Dans le Henan, en Chine, des épargnants lésés organisent une rare manifestation contre les autorités locales, accusées de corruption


Des manifestants posent avec des banderoles devant une antenne de la Banque populaire de Chine, à Zhengzhou, dans le Henan, le 10 juillet 2022.

Il s’agit d’un geste de défiance inhabituel à l’encontre des dirigeants chinois. Fragilisées par le ralentissement économique, quatre banques de la province du Henan ont gelé, depuis la mi-avril, tout retrait d’argent, piégeant des milliers de petits épargnants. Cette situation donne lieu, depuis, à des manifestations sporadiques.

Pour empêcher de nouveaux rassemblements, les autorités locales ont été soupçonnées, le mois dernier, d’avoir fait virer au rouge le passe sanitaire d’un certain nombre de manifestants, rendant tout déplacement interdit.

Dimanche 10 juillet, plusieurs centaines de personnes ont manifesté devant une antenne de la banque centrale de Chine, à Zhengzhou, la capitale provinciale du Henan, selon plusieurs participants, qui ont requis l’anonymat auprès de l’Agence France-Presse (AFP). Des photos publiées sur les réseaux sociaux montrent des banderoles dénonçant « la corruption et la violence des autorités du Henan ».

Sur des vidéos, dont le contenu n’a pu être vérifié de manière indépendante par l’AFP, des manifestants sont arrêtés de façon musclée par des agents en civil. Certains protestataires ont le visage tuméfié. Les participants ont été « frappés, blessés et saignaient de la tête. Des personnes handicapées ont même été violemment battues », a déclaré l’un d’entre eux.

Traçage par les passes sanitaires

Les autorités locales n’ont pas réagi dans l’immédiat. Les manifestations en Chine sont relativement rares, dans un pays où le maintien de la stabilité sociale est une obsession, et où le pouvoir tue généralement dans l’œuf toute contestation. Par désespoir, certains Chinois n’hésitent cependant pas à descendre dans la rue, malgré les risques d’arrestations et de poursuites.

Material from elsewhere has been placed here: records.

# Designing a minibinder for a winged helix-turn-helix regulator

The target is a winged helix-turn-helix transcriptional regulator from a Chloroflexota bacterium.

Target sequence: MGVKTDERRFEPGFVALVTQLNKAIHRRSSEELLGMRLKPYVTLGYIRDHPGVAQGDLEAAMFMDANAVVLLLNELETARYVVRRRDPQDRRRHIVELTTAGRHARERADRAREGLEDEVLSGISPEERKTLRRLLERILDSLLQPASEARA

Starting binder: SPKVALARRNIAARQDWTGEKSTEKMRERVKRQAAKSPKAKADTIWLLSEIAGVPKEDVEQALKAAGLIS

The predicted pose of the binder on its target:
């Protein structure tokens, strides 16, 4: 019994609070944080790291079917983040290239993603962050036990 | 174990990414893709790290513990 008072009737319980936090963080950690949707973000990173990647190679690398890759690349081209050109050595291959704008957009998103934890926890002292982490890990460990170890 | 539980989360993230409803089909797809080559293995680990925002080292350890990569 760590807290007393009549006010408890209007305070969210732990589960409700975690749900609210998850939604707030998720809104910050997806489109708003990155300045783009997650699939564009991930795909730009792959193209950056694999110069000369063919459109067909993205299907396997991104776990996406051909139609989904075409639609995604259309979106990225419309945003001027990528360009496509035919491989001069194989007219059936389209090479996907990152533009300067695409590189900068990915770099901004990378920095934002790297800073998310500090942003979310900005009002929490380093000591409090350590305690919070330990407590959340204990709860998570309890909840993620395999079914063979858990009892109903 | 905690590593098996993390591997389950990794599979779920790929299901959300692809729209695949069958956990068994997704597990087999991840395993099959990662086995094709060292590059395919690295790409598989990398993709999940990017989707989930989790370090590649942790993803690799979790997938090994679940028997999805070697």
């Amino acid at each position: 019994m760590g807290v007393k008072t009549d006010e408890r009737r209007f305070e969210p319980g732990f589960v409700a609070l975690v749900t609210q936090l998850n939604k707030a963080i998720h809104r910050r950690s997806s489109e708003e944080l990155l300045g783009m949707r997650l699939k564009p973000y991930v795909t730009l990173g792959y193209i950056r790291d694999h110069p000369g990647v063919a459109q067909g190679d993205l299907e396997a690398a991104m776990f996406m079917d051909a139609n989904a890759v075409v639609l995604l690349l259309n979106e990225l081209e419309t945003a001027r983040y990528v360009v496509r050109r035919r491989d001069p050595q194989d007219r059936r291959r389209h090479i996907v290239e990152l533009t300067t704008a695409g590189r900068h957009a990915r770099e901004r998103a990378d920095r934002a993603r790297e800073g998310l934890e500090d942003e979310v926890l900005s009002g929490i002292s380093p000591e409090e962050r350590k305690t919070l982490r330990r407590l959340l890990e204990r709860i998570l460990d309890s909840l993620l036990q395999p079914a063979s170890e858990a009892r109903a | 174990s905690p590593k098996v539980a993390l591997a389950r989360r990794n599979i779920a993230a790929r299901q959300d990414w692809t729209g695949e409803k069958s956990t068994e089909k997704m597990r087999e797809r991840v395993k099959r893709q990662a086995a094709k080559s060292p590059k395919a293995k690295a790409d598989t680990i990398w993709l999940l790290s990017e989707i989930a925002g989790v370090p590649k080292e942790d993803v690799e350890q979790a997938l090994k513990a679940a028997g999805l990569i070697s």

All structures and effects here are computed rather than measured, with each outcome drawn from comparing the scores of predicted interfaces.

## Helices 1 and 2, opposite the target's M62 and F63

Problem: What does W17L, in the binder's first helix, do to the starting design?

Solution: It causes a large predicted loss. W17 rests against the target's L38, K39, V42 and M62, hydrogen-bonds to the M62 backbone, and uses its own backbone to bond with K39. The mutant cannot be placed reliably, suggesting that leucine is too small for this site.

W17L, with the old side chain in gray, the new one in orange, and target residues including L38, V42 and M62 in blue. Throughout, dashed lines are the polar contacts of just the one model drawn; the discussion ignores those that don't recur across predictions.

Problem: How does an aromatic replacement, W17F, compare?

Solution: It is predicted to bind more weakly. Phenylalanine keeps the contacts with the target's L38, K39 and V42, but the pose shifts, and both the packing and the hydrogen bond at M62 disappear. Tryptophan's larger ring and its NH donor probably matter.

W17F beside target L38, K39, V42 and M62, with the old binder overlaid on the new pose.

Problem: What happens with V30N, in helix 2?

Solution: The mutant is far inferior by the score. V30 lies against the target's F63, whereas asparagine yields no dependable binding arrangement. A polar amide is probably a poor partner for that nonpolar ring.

Au cours du mois dernier, les autorités du Henan ont été sous le feu des critiques après une manipulation supposée de passes sanitaires, visant à empêcher de nouvelles manifestations. Le passe sanitaire est exigé en Chine pour accéder à la plupart des immeubles, des centres commerciaux, des lieux publics, mais aussi à certains transports.

L’immense majorité des Chinois se prête volontiers au jeu du traçage à des fins sanitaires, mais des voix s’émeuvent quant à une potentielle dérive de cet outil à des fins de surveillance. A l’image des quatre banques du Henan, d’autres établissements ailleurs en Chine se trouvent dans une situation financière délicate, exacerbée par la corruption, estiment des analystes.